*** Dataset records Section Begins ***

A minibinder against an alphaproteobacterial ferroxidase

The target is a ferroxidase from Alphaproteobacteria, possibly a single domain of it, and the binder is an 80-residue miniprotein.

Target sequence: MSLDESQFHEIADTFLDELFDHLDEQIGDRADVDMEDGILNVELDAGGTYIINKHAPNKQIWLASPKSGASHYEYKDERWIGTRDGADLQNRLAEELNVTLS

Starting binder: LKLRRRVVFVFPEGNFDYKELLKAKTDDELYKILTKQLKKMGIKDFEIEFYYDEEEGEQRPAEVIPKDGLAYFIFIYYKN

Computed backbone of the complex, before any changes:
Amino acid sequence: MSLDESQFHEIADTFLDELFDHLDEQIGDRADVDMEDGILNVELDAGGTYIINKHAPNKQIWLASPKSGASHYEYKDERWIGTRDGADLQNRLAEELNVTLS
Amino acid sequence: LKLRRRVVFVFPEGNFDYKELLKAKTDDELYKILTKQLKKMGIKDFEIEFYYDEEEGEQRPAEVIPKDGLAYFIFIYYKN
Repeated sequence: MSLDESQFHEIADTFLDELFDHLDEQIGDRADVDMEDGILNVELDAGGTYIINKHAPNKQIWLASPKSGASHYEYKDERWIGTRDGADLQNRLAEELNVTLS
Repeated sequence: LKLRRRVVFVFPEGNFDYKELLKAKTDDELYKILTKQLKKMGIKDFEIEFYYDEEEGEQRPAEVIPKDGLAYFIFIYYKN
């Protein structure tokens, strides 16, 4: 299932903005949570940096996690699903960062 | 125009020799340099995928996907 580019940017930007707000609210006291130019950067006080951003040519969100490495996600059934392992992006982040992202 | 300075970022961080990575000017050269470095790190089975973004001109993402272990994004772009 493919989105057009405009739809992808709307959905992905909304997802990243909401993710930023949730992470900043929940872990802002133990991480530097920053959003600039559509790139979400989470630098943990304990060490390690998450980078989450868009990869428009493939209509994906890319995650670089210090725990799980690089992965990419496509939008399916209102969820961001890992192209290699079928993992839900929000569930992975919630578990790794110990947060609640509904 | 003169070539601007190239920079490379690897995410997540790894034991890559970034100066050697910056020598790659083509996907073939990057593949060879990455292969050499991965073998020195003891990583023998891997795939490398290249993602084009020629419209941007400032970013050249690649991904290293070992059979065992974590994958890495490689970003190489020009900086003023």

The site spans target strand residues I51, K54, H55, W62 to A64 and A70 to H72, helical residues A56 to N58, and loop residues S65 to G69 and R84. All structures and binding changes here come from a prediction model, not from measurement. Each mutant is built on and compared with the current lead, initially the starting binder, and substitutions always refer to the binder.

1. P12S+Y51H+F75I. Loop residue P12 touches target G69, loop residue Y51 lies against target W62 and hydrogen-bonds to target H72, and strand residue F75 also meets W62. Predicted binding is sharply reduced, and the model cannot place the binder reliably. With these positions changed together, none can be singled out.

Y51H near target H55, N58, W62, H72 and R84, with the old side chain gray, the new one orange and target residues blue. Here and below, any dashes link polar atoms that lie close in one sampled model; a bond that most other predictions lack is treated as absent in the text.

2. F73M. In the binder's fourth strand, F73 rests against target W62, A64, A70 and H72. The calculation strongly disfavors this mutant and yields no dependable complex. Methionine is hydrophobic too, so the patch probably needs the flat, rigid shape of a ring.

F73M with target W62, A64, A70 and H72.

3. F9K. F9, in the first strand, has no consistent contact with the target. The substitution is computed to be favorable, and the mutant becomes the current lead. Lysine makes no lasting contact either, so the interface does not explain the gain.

*** Dataset records Section Ends ***

### Task details
Retype all of the data exactly, so that nothing differs from what is given.

### Problem solution
A minibinder against an alphaproteobacterial ferroxidase

The target is a ferroxidase from Alphaproteobacteria, possibly a single domain of it, and the binder is an 80-residue miniprotein.

Target sequence: MSLDESQFHEIADTFLDELFDHLDEQIGDRADVDMEDGILNVELDAGGTYIINKHAPNKQIWLASPKSGASHYEYKDERWIGTRDGADLQNRLAEELNVTLS

Starting binder: LKLRRRVVFVFPEGNFDYKELLKAKTDDELYKILTKQLKKMGIKDFEIEFYYDEEEGEQRPAEVIPKDGLAYFIFIYYKN

Computed backbone of the complex, before any changes:
Amino acid sequence: MSLDESQFHEIADTFLDELFDHLDEQIGDRADVDMEDGILNVELDAGGTYIINKHAPNKQIWLASPKSGASHYEYKDERWIGTRDGADLQNRLAEELNVTLS
Amino acid sequence: LKLRRRVVFVFPEGNFDYKELLKAKTDDELYKILTKQLKKMGIKDFEIEFYYDEEEGEQRPAEVIPKDGLAYFIFIYYKN
Repeated sequence: MSLDESQFHEIADTFLDELFDHLDEQIGDRADVDMEDGILNVELDAGGTYIINKHAPNKQIWLASPKSGASHYEYKDERWIGTRDGADLQNRLAEELNVTLS
Repeated sequence: LKLRRRVVFVFPEGNFDYKELLKAKTDDELYKILTKQLKKMGIKDFEIEFYYDEEEGEQRPAEVIPKDGLAYFIFIYYKN
């Protein structure tokens, strides 16, 4: 299932903005949570940096996690699903960062 | 125009020799340099995928996907 580019940017930007707000609210006291130019950067006080951003040519969100490495996600059934392992992006982040992202 | 300075970022961080990575000017050269470095790190089975973004001109993402272990994004772009 493919989105057009405009739809992808709307959905992905909304997802990243909401993710930023949730992470900043929940872990802002133990991480530097920053959003600039559509790139979400989470630098943990304990060490390690998450980078989450868009990869428009493939209509994906890319995650670089210090725990799980690089992965990419496509939008399916209102969820961001890992192209290699079928993992839900929000569930992975919630578990790794110990947060609640509904 | 003169070539601007190239920079490379690897995410997540790894034991890559970034100066050697910056020598790659083509996907073939990057593949060879990455292969050499991965073998020195003891990583023998891997795939490398290249993602084009020629419209941007400032970013050249690649991904290293070992059979065992974590994958890495490689970003190489020009900086003023």

The site spans target strand residues I51, K54, H55, W62 to A64 and A70 to H72, helical residues A56 to N58, and loop residues S65 to G69 and R84. All structures and binding changes here come from a prediction model, not from measurement. Each mutant is built on and compared with the current lead, initially the starting binder, and substitutions always refer to the binder.

1. P12S+Y51H+F75I. Loop residue P12 touches target G69, loop residue Y51 lies against target W62 and hydrogen-bonds to target H72, and strand residue F75 also meets W62. Predicted binding is sharply reduced, and the model cannot place the binder reliably. With these positions changed together, none can be singled out.

Y51H near target H55, N58, W62, H72 and R84, with the old side chain gray, the new one orange and target residues blue. Here and below, any dashes link polar atoms that lie close in one sampled model; a bond that most other predictions lack is treated as absent in the text.

2. F73M. In the binder's fourth strand, F73 rests against target W62, A64, A70 and H72. The calculation strongly disfavors this mutant and yields no dependable complex. Methionine is hydrophobic too, so the patch probably needs the flat, rigid shape of a ring.

F73M with target W62, A64, A70 and H72.

3. F9K. F9, in the first strand, has no consistent contact with the target. The substitution is computed to be favorable, and the mutant becomes the current lead. Lysine makes no lasting contact either, so the interface does not explain the gain.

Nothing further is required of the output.